### Records for this exercise
--

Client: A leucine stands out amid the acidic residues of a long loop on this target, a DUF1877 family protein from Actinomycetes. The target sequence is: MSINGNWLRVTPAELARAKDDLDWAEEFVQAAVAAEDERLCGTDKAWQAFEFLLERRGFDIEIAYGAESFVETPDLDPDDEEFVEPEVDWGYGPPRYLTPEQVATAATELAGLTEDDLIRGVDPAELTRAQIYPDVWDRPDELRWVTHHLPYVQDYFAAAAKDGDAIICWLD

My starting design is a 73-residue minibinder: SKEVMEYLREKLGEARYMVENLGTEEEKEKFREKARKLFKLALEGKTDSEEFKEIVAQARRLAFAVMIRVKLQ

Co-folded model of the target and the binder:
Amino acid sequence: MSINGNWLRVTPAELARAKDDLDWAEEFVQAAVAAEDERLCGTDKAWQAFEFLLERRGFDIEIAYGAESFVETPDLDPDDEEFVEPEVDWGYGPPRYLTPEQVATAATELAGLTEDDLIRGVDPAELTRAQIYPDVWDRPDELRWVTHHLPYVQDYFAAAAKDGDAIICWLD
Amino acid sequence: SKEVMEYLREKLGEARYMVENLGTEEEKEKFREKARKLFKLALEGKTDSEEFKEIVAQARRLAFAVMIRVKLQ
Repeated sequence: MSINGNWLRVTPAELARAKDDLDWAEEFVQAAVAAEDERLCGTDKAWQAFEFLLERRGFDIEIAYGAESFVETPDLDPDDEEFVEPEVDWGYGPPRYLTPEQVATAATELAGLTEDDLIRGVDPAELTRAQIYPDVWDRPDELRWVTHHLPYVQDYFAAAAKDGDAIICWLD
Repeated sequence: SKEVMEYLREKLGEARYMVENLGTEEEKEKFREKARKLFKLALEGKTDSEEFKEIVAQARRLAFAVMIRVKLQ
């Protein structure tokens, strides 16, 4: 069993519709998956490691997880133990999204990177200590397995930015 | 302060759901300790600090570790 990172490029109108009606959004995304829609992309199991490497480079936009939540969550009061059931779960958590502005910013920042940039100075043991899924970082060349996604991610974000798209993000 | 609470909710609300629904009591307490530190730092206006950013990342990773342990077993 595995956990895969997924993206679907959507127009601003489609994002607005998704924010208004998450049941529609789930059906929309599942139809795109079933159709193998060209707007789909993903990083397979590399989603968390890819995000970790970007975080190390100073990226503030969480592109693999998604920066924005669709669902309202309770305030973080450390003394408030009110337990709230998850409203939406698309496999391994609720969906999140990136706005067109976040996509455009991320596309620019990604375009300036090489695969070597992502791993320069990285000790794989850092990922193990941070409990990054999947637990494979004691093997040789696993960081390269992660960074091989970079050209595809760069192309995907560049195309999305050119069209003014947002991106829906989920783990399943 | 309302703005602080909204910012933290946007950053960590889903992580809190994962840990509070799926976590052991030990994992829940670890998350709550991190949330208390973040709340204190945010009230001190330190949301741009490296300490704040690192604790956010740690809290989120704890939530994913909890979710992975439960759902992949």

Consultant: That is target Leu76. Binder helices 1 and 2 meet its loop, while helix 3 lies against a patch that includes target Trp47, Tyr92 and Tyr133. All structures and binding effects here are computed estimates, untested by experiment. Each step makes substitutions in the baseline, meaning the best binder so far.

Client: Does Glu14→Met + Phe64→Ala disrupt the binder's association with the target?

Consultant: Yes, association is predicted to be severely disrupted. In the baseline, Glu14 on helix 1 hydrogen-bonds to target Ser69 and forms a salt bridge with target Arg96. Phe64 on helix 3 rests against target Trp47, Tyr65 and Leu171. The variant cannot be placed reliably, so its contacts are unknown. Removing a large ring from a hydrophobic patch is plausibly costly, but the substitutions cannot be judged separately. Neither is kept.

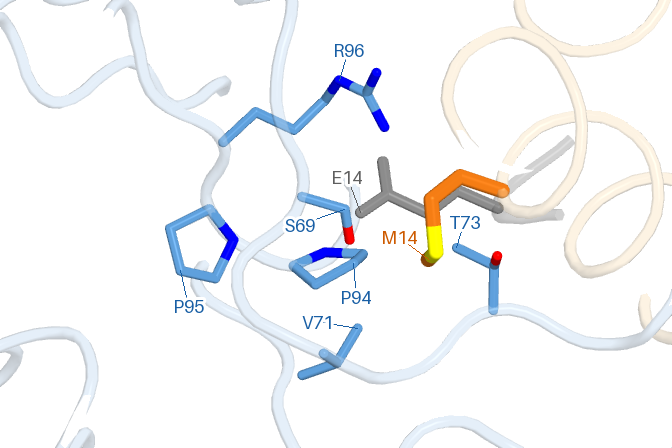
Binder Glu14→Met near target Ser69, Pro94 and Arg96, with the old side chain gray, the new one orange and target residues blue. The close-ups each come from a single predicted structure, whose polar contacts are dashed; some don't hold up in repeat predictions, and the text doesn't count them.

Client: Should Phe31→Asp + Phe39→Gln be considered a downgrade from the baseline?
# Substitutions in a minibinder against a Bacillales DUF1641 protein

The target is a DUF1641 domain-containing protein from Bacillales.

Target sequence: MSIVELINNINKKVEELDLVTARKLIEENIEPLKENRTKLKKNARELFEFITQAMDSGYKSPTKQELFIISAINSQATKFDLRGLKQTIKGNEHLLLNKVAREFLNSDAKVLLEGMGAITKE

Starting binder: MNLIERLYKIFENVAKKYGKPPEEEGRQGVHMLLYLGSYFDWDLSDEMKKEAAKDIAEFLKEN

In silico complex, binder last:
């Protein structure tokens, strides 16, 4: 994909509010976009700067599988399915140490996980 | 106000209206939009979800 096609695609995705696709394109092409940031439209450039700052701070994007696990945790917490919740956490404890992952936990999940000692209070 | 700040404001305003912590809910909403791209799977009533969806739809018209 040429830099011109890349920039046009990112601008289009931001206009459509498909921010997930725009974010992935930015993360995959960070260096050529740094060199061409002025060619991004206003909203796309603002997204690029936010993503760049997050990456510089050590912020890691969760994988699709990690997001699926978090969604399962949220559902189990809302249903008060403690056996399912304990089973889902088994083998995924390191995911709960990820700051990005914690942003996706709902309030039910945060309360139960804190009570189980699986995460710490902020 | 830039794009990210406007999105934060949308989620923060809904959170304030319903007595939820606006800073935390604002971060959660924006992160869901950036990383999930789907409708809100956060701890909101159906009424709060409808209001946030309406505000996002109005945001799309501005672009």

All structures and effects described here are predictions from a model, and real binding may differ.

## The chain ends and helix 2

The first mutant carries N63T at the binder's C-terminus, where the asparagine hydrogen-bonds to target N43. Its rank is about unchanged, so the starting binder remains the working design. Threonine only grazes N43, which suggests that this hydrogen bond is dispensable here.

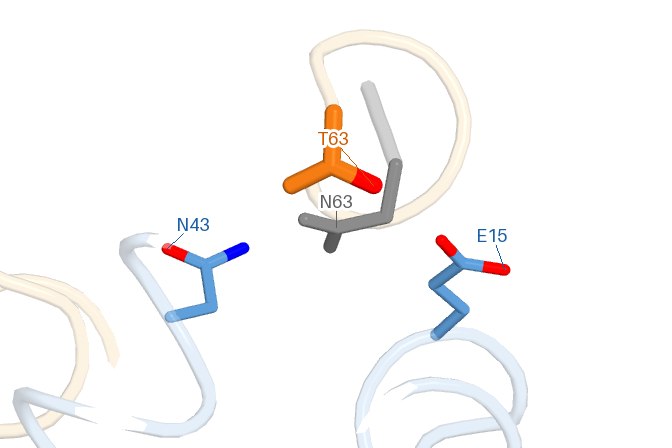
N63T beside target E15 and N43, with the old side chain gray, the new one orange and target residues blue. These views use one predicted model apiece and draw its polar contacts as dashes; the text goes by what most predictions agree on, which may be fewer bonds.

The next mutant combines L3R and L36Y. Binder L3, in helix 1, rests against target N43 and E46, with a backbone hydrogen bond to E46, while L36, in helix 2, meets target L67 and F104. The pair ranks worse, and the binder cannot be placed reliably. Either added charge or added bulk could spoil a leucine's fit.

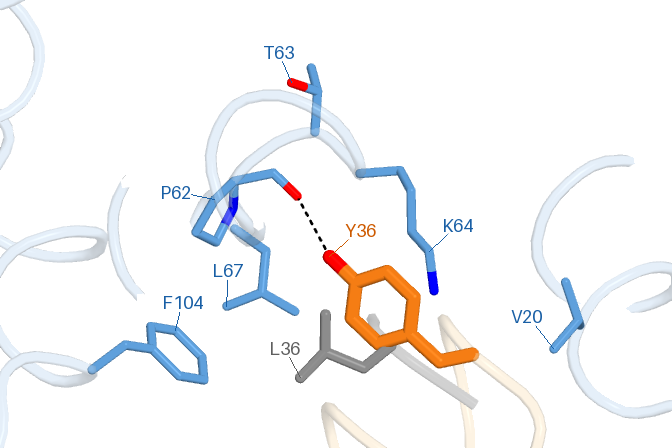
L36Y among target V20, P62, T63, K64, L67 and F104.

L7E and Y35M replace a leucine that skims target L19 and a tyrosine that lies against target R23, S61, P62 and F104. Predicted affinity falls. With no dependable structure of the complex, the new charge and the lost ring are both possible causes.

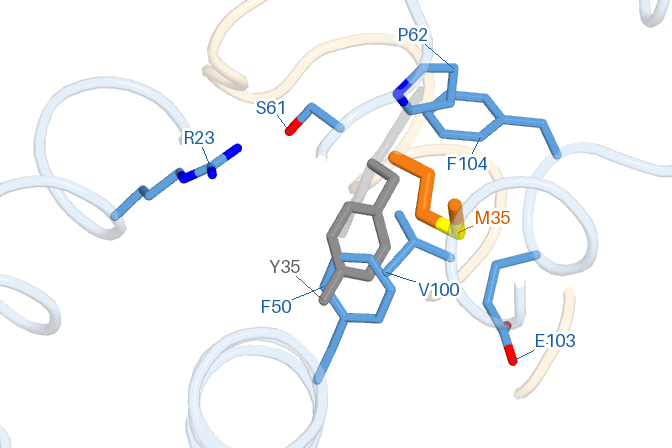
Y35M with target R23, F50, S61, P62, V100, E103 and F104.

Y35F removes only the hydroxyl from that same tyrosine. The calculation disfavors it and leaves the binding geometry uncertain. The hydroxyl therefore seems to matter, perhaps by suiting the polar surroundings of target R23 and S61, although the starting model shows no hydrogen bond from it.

--

### Exercise goal
Only one stretch of the data above is needed. Restate it word for word, from the line containing "Client: Should Phe31→Asp" through the line containing "## The chain ends and helix 2", both ends included.

### Response area
Client: Should Phe31→Asp + Phe39→Gln be considered a downgrade from the baseline?
# Substitutions in a minibinder against a Bacillales DUF1641 protein

The target is a DUF1641 domain-containing protein from Bacillales.

Target sequence: MSIVELINNINKKVEELDLVTARKLIEENIEPLKENRTKLKKNARELFEFITQAMDSGYKSPTKQELFIISAINSQATKFDLRGLKQTIKGNEHLLLNKVAREFLNSDAKVLLEGMGAITKE

Starting binder: MNLIERLYKIFENVAKKYGKPPEEEGRQGVHMLLYLGSYFDWDLSDEMKKEAAKDIAEFLKEN

In silico complex, binder last:
């Protein structure tokens, strides 16, 4: 994909509010976009700067599988399915140490996980 | 106000209206939009979800 096609695609995705696709394109092409940031439209450039700052701070994007696990945790917490919740956490404890992952936990999940000692209070 | 700040404001305003912590809910909403791209799977009533969806739809018209 040429830099011109890349920039046009990112601008289009931001206009459509498909921010997930725009974010992935930015993360995959960070260096050529740094060199061409002025060619991004206003909203796309603002997204690029936010993503760049997050990456510089050590912020890691969760994988699709990690997001699926978090969604399962949220559902189990809302249903008060403690056996399912304990089973889902088994083998995924390191995911709960990820700051990005914690942003996706709902309030039910945060309360139960804190009570189980699986995460710490902020 | 830039794009990210406007999105934060949308989620923060809904959170304030319903007595939820606006800073935390604002971060959660924006992160869901950036990383999930789907409708809100956060701890909101159906009424709060409808209001946030309406505000996002109005945001799309501005672009």

All structures and effects described here are predictions from a model, and real binding may differ.

## The chain ends and helix 2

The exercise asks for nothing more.